Après l’or et le pétrole, voici venu le temps de la ruée vers l’eau. Croissance démographique, pollution, réchauffement climatique… Selon les Nations Unies, d'ici 2030, la demande mondiale en eau douce devrait augmenter de 50 %, entraînant un déficit de 40 % des ressources en eau douce. En 2050, au moins une personne sur quatre vivra dans un pays affecté par des pénuries d’eau récurrentes. De quoi attiser les convoitises des géants de la finance qui s’attaquent à ce secteur à coups de milliards. Dans le documentaire, Main basse sur l'eau, Jérôme Fritel enquête dans les coulisses du marché de l’eau, et ça fait froid dans le dos.

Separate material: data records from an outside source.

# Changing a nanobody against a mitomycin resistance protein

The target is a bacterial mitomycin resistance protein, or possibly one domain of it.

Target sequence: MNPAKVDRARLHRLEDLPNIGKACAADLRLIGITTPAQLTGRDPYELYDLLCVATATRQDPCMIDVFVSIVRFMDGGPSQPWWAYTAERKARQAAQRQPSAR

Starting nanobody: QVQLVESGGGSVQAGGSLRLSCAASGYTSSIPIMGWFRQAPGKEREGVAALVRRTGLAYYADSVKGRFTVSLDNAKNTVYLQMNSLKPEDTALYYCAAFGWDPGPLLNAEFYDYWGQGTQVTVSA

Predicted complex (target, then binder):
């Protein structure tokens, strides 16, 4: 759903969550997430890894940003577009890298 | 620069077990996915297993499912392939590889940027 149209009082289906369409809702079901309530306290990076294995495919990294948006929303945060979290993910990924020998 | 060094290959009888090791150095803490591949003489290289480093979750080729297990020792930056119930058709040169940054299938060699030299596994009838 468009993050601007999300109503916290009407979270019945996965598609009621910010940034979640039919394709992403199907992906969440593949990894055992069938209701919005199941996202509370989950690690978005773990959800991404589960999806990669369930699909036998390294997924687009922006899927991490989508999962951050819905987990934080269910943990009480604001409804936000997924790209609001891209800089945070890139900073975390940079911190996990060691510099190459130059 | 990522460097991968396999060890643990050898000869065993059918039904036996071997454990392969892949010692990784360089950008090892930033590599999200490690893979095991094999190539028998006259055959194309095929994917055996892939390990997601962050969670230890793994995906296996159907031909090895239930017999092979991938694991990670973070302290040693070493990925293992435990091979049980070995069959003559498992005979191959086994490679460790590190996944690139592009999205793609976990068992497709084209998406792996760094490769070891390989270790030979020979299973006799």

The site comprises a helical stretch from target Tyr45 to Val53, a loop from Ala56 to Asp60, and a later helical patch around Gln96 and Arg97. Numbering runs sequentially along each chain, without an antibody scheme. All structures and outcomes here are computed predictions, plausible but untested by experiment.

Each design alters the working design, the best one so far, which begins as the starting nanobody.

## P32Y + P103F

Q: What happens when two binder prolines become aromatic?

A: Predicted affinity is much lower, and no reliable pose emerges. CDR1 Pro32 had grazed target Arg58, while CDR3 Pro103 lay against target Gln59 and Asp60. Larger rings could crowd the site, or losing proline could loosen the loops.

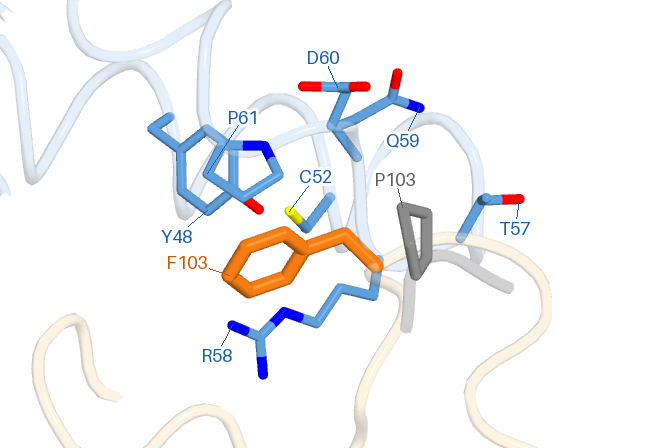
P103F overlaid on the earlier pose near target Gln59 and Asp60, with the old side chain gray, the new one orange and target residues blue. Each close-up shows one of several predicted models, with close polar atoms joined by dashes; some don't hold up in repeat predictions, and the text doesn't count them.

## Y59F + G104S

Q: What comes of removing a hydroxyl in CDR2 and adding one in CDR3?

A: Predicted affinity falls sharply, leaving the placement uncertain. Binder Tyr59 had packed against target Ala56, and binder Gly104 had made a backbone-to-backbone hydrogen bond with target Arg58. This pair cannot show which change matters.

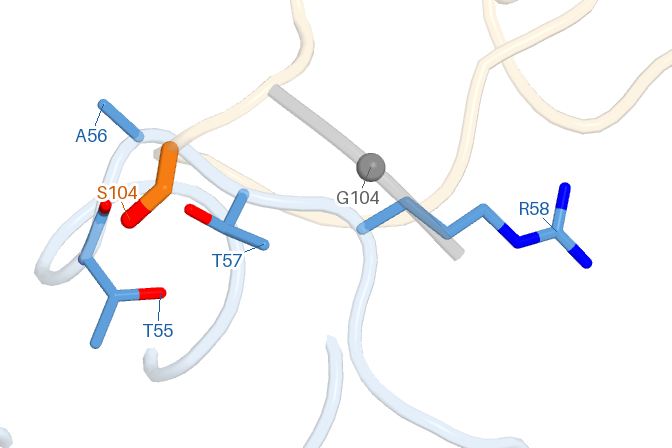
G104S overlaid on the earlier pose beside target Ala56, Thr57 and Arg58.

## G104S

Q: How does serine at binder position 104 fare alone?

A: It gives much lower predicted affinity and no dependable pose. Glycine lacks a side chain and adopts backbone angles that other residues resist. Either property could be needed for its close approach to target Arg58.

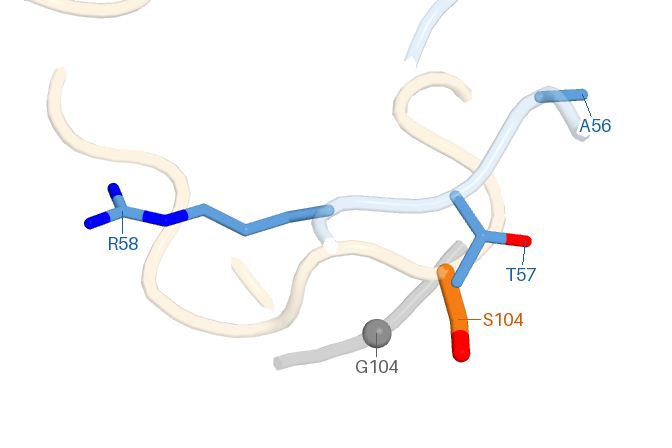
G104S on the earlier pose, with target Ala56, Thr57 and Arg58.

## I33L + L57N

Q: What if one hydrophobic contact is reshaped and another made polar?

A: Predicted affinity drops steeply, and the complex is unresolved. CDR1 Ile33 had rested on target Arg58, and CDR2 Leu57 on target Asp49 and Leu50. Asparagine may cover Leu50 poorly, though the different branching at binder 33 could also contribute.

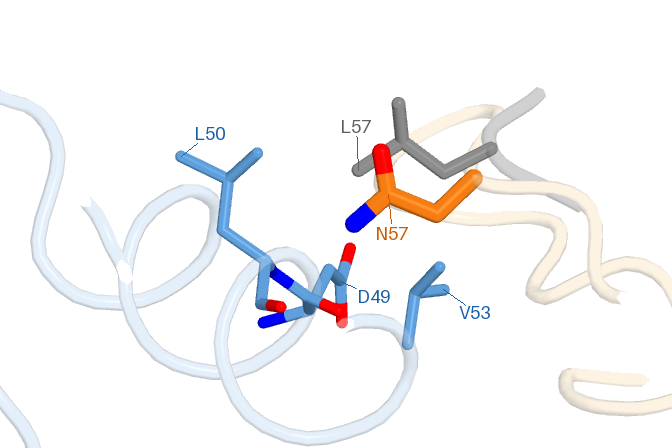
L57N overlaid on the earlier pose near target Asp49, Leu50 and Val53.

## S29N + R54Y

Transformer une ressource naturelle et gratuite en actif financier
De la Californie à l'Australie, de Londres à New York, l'eau est désormais entrée sur les marchés spéculatifs. Goldman Sachs, HSBC, UBS, Allianz, la Deutsche Bank, la BNP… Tous se jettent sur l'or bleu. Et aussi surprenant que cela puisse paraître, les « seigneurs de l'eau » sont appuyés par certaines ONG écologistes, voyant dans la démarche un moyen de protéger l'environnement et de lutter contre le réchauffement climatique.

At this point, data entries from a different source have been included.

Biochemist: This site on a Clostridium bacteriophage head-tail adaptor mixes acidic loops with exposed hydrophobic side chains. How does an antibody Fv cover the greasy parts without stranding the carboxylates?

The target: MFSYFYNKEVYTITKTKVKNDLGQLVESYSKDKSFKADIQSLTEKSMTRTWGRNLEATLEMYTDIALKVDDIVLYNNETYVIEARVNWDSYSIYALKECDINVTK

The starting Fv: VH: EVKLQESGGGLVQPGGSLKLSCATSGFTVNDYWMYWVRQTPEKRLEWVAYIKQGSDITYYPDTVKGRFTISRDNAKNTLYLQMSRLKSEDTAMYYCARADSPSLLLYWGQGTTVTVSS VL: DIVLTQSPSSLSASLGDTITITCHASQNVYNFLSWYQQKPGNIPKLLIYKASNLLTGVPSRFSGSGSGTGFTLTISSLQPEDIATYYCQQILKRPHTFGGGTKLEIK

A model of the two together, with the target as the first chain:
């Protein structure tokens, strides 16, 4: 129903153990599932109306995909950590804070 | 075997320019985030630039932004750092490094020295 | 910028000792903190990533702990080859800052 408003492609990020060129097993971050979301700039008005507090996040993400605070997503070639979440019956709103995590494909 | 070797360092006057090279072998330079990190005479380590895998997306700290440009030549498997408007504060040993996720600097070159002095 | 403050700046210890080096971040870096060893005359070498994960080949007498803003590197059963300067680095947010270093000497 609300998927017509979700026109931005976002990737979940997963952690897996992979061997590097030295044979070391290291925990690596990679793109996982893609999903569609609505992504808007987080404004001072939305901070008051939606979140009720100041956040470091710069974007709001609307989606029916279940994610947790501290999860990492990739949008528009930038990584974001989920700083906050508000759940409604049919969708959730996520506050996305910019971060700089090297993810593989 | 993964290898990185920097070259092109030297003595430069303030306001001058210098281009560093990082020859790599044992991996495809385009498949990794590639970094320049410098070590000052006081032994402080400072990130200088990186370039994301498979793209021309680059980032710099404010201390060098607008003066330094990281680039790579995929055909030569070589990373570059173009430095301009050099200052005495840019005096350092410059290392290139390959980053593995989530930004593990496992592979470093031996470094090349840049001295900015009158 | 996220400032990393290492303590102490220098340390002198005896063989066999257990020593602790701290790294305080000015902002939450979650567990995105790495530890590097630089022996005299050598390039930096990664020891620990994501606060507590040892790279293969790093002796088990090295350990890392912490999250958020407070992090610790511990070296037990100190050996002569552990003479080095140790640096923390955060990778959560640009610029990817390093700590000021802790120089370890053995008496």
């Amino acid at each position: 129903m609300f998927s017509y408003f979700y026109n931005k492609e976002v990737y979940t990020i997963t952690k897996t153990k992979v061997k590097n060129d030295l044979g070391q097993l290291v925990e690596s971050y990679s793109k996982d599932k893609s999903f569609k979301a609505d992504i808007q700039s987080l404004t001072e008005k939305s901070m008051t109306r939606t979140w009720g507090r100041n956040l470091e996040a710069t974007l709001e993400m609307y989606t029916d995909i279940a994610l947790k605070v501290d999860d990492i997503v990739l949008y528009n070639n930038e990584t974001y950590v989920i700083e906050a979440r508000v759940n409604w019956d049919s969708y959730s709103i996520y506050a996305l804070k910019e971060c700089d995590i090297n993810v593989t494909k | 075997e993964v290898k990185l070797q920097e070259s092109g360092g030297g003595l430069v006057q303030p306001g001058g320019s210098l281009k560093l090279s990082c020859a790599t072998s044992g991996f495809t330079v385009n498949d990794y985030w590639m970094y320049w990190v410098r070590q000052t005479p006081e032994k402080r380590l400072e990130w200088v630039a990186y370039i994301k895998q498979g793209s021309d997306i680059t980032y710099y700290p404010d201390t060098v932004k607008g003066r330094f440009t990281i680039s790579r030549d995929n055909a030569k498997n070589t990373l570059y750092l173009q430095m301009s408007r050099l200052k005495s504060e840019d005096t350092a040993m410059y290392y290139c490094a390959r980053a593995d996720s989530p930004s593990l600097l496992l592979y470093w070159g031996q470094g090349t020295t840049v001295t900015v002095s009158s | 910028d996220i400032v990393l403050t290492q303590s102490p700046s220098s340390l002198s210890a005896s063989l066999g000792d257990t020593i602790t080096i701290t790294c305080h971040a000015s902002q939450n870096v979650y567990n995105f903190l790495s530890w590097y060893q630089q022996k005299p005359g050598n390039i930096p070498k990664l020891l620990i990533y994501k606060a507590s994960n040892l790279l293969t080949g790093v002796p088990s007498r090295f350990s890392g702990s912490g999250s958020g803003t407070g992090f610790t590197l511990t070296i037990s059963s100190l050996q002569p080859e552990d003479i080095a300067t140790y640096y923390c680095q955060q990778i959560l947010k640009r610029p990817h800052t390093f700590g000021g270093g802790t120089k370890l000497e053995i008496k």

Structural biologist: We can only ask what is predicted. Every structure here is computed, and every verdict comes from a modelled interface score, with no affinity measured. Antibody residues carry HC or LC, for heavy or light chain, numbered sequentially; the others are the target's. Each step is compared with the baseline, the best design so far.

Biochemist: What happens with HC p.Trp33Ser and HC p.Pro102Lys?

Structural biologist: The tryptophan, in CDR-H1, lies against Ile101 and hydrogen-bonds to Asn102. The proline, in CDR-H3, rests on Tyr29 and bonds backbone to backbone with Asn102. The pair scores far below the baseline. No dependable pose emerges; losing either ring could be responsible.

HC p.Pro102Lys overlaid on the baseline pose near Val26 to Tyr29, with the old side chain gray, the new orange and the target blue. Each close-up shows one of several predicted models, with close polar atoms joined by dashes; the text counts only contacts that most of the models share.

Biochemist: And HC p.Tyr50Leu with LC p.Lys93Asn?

En Australie, continent le plus chaud de la planète, la marchandisation de l'eau est portée par Mike Young, un économiste qui comprend bien que l'abondance appartient au passé. Pour lui, le marché de l'eau est une « révolution » qui consiste à transformer la rareté de l'eau en variable de marché concurrentielle afin d'en optimiser sa gestion. La logique est implacable : « les agriculteurs n’ayant plus les moyens de se payer de l’eau devront changer de secteur d’activité pour laisser la place à ceux qui en ont les moyens ». Un nouvel ordre libéral qui a déjà acculé de nombreux fermiers à la faillite, au profit de l'agriculture industrielle. Banques, assureurs, gérants de fonds d'investissement et de retraite ont progressivement pris le contrôle de l'eau, qu'ils louent aux agriculteurs comme d'autres loueraient leur terre.
L'eau, une marchandise comme les autres ?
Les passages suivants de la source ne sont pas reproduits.